All of the official candidates, as well as two write-ins, in the July 12 Jamaica Plain Neighborhood Council (JPNC) election won their seats.

At 332 total votes, turnout was up about 25 percent over the last election in 2005. It was still below the 2003 record of about 1,100 voters. Ombudspeople disqualified 16 votes.

The election appeared to have problems with some unstaffed polling places. J.P. Licks, one of the official polls, had no one collecting votes on the morning of the election. Outgoing JPNC chair Nelson Arroyo, who served as an election ombudsperson, told the Gazette at that time that J.P. Licks was an “afternoon poll” only, but apparently that information had not been previously announced.
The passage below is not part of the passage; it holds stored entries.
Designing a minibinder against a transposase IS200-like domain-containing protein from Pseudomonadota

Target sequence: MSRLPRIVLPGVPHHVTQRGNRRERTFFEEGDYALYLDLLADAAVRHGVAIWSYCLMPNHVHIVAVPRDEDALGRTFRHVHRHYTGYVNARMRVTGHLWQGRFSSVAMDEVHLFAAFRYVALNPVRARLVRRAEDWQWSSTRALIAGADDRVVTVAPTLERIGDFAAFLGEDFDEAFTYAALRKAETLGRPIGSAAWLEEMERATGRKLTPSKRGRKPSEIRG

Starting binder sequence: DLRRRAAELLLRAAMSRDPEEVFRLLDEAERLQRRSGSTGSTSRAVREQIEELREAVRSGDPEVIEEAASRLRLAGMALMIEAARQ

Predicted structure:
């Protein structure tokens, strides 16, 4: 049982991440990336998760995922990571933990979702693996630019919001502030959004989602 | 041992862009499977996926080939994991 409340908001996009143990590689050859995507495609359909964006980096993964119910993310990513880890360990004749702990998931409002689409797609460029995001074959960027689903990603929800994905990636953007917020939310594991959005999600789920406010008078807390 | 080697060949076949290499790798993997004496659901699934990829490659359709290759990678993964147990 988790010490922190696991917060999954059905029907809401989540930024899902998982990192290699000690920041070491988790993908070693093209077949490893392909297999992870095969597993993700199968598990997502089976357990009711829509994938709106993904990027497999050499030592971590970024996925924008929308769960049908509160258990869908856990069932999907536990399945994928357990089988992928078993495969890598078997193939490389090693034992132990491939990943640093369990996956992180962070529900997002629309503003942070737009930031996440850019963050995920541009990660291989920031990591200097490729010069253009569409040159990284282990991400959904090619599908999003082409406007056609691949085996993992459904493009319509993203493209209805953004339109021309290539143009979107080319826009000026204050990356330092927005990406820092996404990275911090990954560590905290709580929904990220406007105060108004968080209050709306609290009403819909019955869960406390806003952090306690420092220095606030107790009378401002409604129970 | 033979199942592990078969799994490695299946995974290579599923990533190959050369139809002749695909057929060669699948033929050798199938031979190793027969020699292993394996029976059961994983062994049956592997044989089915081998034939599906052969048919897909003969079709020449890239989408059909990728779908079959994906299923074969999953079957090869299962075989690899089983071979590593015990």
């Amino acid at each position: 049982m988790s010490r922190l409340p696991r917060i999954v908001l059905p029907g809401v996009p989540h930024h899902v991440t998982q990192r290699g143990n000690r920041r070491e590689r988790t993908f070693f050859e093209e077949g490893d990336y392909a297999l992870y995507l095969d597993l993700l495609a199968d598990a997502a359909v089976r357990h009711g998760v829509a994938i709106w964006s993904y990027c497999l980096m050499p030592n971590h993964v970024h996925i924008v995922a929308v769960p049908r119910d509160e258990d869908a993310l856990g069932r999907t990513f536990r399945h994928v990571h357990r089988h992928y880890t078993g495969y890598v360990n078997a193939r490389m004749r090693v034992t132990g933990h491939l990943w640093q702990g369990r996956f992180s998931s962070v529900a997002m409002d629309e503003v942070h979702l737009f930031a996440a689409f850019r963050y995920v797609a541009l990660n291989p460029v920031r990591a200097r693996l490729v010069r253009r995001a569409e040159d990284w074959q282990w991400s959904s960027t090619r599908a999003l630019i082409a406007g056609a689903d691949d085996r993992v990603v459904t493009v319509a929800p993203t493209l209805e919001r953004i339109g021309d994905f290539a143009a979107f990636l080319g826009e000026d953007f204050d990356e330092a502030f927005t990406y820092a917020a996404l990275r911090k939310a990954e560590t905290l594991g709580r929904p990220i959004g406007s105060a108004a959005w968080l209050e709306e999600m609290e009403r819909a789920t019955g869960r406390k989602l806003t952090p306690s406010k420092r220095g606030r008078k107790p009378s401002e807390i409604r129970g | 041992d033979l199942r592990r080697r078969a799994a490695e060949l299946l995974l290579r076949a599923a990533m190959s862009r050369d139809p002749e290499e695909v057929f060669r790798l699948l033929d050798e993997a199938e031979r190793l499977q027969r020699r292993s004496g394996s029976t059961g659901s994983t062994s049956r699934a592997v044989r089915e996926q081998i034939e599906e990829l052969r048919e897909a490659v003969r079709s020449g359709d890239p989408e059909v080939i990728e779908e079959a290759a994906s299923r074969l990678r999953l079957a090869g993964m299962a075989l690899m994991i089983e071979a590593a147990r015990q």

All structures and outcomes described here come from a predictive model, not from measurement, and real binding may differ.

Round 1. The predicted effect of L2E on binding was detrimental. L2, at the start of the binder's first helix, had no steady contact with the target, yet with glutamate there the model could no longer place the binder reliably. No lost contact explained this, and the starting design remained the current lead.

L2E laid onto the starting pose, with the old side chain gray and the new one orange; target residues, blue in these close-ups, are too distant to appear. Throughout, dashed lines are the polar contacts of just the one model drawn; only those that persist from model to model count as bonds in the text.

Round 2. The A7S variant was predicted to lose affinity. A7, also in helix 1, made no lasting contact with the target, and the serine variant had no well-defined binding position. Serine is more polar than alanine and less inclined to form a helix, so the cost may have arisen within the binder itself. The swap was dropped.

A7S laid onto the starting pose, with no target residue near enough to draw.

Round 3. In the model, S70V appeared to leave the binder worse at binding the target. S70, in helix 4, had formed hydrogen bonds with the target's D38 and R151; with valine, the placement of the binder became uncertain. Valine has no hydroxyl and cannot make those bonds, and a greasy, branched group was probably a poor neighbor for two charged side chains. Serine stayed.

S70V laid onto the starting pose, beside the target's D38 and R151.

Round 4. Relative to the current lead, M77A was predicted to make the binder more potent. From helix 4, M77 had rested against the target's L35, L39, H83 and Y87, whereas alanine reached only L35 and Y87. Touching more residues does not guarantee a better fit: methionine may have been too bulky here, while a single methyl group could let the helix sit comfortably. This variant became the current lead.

The winning candidates, with their total votes, include:

At Large: Felix G. Arroyo (276); Pam Bender (176); Jesús Gerena (189); Mark Pedulla (177); and Michael Reiskind (175).
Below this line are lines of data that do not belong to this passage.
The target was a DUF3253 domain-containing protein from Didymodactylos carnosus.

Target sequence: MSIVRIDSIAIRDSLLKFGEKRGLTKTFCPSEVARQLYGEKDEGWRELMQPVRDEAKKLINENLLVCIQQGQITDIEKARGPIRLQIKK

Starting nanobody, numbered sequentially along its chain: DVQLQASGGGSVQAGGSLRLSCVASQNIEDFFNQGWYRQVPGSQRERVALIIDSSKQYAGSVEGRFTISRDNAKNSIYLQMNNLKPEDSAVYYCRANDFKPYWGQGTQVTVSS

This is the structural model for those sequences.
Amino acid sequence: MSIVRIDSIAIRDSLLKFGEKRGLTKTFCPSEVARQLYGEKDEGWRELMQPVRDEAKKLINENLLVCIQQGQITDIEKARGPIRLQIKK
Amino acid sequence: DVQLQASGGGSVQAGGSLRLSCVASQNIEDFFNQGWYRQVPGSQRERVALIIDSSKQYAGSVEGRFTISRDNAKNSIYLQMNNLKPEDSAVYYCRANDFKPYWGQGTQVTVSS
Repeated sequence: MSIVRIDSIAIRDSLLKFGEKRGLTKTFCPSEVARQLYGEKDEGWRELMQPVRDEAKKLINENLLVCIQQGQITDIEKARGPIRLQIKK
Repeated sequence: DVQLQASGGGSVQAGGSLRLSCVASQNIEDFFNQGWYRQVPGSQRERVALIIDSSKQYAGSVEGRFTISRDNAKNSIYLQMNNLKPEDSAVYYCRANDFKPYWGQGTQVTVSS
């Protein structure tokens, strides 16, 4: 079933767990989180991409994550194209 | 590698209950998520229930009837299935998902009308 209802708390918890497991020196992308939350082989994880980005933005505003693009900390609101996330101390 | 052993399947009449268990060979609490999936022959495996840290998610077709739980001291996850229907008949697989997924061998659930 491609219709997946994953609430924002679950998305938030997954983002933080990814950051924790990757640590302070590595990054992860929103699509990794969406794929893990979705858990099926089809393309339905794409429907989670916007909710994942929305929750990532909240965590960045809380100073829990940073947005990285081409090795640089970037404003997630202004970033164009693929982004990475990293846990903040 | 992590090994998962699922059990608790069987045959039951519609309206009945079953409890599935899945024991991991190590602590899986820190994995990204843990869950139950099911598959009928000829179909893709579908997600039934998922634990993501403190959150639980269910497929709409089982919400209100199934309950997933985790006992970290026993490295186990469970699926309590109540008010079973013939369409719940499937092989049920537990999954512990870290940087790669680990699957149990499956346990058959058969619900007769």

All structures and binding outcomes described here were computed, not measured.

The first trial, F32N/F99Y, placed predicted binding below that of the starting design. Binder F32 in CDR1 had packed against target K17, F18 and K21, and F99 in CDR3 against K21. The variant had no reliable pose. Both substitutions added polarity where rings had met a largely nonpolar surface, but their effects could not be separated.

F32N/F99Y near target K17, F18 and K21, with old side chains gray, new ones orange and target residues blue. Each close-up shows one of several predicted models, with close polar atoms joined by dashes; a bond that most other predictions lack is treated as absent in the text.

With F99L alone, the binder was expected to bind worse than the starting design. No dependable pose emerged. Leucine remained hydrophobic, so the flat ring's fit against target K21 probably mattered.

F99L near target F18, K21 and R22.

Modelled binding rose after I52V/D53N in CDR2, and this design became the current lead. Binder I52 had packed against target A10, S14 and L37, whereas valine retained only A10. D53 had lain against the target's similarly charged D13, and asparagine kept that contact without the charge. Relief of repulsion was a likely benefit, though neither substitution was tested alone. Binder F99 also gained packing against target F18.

Area A (Hyde/Jackson/Egleston squares): Victor Martinez (38) and Sol Tangvik (31).

Area B (Stonybrook/Parkside/Brookside/Forest Hills): Steven Backman (84); David Baron (67); Francesca Fordiani (106); Carlos Icaza (72); and Yawu Miller (83).

Area C (Pondside/Jamaica Hills/Forest Hill): Red Burrows (40); Andrea Howley (71); Kevin Leary (63); and Stephen Lussier (57).

Among the failed write-in candidates who drew relatively significant vote totals were Sunnyside Neighborhood Association president Edmund Cape and tree activist Kathy Holland.

The JPNC typically chooses officers at its meeting following the election. The next meeting is scheduled for July 24 at Curtis Hall. [See JP Agenda.]

There were not enough elected candidates to fill all of the JPNC’s 20 seats. The JPNC typically fills vacant seats by appointing candidates who present themselves at one of the meetings.

The JPNC also has committees open to volunteer community members.

The JPNC was one of several neighborhood councils established by the city in the 1980s to give greater input on community issues. Members are elected but unpaid. The JPNC has been particularly influential in recent years on zoning, licensing and housing issues, and as a community forum for various major controversies.

David Taber contributed to this article.